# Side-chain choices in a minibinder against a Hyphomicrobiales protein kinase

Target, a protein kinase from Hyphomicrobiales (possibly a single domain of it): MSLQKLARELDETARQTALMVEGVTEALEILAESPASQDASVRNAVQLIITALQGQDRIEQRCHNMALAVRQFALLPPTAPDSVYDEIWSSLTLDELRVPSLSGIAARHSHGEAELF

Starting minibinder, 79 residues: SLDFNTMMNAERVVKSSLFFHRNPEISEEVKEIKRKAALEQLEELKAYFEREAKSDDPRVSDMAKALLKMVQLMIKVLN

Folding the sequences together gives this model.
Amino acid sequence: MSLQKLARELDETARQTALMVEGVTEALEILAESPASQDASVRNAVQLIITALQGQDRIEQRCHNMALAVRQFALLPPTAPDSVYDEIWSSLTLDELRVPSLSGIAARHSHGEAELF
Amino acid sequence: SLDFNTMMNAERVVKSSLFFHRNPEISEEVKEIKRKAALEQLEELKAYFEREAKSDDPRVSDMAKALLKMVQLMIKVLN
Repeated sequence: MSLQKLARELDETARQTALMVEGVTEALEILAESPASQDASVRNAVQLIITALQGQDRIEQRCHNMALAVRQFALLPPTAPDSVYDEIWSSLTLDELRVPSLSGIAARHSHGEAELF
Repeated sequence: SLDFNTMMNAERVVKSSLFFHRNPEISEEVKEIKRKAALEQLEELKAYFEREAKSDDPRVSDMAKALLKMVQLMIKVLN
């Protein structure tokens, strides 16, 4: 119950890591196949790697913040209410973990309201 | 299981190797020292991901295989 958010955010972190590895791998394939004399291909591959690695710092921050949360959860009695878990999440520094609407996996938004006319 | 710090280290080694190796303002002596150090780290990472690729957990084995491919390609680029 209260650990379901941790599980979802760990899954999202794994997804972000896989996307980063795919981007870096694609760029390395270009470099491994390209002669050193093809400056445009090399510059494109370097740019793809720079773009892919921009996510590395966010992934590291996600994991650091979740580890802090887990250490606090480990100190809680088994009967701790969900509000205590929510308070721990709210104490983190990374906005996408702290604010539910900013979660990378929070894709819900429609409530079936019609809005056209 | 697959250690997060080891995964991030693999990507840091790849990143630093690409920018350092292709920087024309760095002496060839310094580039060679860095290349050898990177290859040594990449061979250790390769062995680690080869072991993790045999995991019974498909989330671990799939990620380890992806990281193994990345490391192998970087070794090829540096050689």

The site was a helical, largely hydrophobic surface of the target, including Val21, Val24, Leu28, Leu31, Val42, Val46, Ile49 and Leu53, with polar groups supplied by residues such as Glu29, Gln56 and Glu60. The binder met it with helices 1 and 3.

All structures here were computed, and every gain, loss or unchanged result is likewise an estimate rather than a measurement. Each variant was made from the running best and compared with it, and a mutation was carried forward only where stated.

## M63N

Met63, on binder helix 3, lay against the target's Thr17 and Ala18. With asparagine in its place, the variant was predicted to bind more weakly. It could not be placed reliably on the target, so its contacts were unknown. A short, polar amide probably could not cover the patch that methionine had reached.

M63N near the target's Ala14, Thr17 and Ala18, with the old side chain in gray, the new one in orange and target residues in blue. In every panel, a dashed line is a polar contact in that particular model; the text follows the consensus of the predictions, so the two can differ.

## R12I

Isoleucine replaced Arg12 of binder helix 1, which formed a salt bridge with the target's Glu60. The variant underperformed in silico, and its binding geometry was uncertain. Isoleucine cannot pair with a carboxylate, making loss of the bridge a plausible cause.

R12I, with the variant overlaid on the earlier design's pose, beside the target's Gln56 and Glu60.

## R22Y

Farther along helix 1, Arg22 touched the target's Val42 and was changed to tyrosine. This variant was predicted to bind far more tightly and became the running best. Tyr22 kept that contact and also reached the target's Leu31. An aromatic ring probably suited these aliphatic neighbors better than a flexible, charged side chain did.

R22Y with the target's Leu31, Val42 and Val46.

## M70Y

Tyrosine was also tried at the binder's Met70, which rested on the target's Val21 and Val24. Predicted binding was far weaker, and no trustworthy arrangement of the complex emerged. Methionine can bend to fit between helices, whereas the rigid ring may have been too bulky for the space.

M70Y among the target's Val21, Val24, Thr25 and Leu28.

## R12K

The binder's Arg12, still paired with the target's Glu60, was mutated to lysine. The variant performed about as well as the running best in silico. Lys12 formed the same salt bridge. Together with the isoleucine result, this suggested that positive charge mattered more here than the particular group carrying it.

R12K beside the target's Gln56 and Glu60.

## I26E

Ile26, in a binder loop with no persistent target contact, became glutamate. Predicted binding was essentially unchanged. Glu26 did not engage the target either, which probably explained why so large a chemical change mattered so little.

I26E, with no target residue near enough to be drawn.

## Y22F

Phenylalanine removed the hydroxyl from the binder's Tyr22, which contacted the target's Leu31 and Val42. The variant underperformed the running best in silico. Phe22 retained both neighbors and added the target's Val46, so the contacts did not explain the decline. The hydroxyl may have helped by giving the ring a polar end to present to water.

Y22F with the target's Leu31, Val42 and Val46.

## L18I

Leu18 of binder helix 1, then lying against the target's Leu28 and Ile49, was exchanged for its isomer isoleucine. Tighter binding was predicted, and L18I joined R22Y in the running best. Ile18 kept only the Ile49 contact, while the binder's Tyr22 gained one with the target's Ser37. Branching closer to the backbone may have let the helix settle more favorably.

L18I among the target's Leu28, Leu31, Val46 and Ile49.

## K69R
************
§ **Directions for this task**
Which of the lines in the listing above include "loss"? Report each of them.

§ **Result below**
All structures here were computed, and every gain, loss or unchanged result is likewise an estimate rather than a measurement. Each variant was made from the running best and compared with it, and a mutation was carried forward only where stated.
Isoleucine replaced Arg12 of binder helix 1, which formed a salt bridge with the target's Glu60. The variant underperformed in silico, and its binding geometry was uncertain. Isoleucine cannot pair with a carboxylate, making loss of the bridge a plausible cause.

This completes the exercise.